In December, Nigeria, a top African producer, pumped 460,000 barrels a day below its quota, after a malfunctioning barge triggered the shut down of a major export terminal. In Angola, technical issues and a lack of investment have sent production to 17-year lows.

Last month, Russia pumped below its OPEC+ quota for the first since the group cut output. It had promised to boost output in the month by 20,000 barrels a day, but instead cut output by 10,000 barrels a day, the IEA said, blaming slower-than-expected development of some fields. A Russian Energy Ministry spokesman said he couldn’t immediately comment.

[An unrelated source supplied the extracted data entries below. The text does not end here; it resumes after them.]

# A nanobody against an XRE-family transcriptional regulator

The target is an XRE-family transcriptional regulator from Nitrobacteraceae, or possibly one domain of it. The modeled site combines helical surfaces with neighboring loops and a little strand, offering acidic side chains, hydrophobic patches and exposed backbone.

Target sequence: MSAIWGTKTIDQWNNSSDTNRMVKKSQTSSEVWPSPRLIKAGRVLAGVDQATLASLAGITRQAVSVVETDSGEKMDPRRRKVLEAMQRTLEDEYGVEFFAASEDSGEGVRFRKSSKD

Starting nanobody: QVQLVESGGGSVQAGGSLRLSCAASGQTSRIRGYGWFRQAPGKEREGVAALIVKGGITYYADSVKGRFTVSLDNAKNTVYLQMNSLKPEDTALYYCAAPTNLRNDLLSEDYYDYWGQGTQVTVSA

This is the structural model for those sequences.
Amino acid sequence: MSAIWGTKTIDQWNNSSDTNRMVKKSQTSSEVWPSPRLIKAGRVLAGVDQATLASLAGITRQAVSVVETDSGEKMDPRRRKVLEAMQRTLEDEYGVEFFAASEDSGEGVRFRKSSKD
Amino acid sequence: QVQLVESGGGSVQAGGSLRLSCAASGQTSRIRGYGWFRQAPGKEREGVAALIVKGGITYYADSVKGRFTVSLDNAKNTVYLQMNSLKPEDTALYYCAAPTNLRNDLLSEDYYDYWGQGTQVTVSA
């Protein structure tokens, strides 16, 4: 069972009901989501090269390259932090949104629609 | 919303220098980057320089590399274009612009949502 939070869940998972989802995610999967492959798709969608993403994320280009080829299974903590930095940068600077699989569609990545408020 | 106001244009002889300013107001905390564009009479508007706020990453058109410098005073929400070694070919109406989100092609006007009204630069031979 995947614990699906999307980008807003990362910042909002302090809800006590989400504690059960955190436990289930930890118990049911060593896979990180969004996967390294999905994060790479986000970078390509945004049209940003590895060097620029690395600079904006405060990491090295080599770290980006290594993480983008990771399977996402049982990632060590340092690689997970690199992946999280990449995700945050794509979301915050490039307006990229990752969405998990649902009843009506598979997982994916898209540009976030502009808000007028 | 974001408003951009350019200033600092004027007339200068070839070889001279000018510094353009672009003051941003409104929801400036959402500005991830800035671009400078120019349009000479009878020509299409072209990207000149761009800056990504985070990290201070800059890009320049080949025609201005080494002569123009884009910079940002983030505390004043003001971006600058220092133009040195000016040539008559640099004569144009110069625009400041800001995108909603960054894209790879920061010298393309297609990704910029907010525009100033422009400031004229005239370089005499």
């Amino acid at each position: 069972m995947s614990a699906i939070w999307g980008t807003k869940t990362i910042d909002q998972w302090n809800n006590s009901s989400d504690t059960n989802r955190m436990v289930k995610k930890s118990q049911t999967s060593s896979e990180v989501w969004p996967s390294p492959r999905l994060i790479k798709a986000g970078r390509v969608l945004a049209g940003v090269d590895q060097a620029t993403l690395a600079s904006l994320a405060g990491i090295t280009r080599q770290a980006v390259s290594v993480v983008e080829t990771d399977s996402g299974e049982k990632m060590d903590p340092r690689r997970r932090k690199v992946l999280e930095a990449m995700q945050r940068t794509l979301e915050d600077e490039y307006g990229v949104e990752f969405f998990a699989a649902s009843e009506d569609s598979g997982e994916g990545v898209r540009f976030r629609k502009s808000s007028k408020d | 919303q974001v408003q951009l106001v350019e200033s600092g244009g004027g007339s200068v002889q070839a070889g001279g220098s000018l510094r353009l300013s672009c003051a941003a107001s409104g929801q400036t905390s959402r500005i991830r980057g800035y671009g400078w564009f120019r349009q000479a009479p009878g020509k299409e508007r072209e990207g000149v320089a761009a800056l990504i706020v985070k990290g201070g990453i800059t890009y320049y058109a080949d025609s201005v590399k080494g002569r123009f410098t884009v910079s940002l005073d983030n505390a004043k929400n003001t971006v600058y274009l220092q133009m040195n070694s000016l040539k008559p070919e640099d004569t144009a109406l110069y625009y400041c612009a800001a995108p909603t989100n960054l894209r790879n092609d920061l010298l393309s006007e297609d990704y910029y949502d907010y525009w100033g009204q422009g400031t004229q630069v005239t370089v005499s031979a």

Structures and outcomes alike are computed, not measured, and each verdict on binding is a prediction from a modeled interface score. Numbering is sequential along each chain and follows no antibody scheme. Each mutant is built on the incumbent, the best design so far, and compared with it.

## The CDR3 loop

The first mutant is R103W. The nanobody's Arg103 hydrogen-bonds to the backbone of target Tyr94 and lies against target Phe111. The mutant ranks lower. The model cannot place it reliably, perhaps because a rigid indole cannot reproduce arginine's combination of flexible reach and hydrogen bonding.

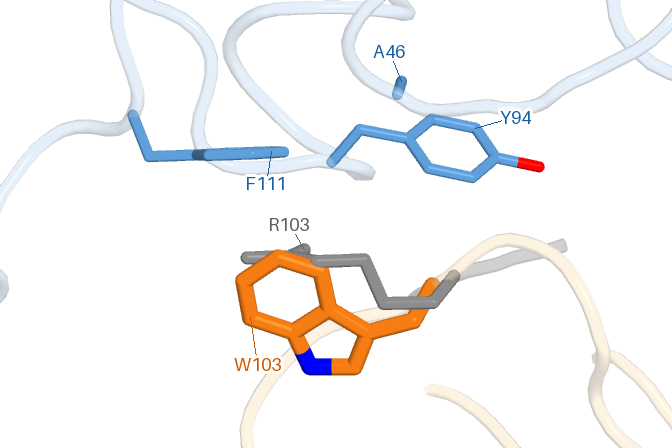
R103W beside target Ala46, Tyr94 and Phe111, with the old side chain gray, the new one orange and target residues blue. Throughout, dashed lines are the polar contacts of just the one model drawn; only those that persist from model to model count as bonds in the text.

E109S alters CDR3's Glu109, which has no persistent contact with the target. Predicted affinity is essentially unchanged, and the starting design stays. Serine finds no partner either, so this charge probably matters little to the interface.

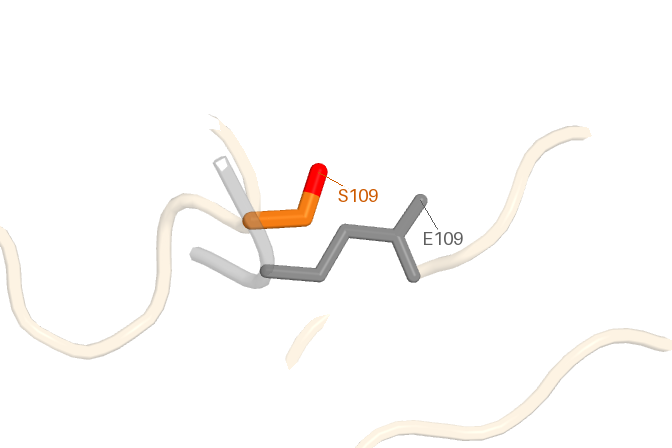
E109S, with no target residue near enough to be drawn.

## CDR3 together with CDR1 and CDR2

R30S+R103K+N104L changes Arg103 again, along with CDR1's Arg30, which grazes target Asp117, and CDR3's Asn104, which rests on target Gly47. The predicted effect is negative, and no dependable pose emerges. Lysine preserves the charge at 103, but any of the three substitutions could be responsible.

The IEA cut Iraq’s sustainable capacity estimates by 140,000 barrels a day due to lingering bottlenecks in aging southern infrastructure. Pipelines are frequently targeted by insurgents or fail due to lack of maintenance. In the most recent outage, a key oil pipeline to Turkey was knocked out by an explosion blamed on a falling pylon.

Those and other obstacles leave Saudi Arabia and the U.A.E. as the world’s only major producers with sizable spare capacity, about 3.25 million barrels a day, according to the IEA.

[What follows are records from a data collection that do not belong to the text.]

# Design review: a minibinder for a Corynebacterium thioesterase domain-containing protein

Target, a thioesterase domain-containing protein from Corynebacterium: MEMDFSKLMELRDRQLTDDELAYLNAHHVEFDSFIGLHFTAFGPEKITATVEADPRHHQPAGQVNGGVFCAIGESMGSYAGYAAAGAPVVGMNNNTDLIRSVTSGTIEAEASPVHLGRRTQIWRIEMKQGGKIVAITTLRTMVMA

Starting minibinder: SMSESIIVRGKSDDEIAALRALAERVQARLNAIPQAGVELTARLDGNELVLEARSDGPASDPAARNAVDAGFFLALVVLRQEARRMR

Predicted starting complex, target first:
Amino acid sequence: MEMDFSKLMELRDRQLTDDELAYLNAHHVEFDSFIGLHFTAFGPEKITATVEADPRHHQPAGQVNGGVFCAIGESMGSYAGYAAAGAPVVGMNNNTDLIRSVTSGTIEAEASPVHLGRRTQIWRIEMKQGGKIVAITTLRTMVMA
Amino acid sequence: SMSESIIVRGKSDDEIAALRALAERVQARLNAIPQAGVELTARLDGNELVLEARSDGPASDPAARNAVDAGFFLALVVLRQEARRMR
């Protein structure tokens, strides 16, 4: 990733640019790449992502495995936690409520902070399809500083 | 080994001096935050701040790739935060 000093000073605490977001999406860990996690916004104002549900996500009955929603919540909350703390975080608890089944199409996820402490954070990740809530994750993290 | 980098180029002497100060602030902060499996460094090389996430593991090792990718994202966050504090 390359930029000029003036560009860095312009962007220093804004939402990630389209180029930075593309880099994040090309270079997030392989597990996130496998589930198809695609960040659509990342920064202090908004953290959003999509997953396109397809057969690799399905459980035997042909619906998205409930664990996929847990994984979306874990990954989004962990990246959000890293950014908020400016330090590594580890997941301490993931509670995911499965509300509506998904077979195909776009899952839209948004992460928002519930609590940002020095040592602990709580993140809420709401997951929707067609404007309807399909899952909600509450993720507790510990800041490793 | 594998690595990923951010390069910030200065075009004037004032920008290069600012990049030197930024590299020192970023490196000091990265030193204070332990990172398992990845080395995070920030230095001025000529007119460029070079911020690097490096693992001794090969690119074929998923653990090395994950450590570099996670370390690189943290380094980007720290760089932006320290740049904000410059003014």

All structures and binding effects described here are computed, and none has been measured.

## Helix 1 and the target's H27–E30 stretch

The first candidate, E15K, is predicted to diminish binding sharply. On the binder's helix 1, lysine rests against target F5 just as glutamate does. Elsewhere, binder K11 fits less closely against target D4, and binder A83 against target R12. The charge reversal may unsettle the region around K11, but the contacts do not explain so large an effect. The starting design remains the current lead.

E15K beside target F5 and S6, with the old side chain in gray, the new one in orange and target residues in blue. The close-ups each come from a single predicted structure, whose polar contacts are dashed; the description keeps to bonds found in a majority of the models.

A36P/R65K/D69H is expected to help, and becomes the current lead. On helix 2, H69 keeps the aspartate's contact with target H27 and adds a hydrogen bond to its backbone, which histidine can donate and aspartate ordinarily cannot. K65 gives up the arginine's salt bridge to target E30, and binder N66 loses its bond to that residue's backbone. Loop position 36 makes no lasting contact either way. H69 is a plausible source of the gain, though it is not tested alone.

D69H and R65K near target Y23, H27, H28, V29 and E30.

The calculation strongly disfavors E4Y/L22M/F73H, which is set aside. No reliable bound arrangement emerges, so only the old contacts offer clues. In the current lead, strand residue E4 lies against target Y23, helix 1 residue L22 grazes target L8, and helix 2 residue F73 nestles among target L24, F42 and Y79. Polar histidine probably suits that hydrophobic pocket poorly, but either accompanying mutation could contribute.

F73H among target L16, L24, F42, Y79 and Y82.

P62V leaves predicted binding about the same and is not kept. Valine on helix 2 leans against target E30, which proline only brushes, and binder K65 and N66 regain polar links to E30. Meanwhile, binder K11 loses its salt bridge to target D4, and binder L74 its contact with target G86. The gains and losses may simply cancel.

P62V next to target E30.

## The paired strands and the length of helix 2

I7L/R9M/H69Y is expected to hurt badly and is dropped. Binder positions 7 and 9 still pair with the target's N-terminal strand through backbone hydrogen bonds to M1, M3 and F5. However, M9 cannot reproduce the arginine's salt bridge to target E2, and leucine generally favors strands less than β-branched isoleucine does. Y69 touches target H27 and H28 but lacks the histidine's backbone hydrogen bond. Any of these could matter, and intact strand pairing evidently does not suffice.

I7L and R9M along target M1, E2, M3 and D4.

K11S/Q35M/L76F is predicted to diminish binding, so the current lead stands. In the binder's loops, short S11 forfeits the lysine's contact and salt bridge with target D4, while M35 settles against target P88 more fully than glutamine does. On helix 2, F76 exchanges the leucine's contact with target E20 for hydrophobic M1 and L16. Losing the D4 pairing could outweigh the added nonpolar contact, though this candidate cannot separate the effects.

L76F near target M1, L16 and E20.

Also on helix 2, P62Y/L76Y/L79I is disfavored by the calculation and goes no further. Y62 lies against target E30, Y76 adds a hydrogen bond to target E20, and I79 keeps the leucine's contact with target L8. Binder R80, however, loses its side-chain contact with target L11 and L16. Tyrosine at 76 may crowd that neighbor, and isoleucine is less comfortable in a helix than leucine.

Despite the capacity to pump more, the two producers aren’t moving to open taps wider and make up the shortfalls from other members. Saudi Arabia has said publicly it wants to set an example by complying with its agreed production ceiling. The kingdom has repeatedly put pressure on other members that had overproduced above their quotas in the past.

At an energy conference this week, Saudi energy minister Abdulaziz bin Salman said it would be unfair for the kingdom to breach its quota to make up for other members’ shortfalls. His Emirati counterpart, Suhail al-Mazrouei, said it was up to others outside the coalition to invest to put more barrels on the market.

Both nations have also been reluctant to take unilateral action following a string of bruising battles within OPEC+, including a short-lived dispute over quotas between Saudi Arabia and the U.A.E. last year. Just before the pandemic, Russia and Saudi Arabia were engaged in a fierce price war, vying to outpump each other and steal market share after failing to reach an agreement on a coordinated oil policy.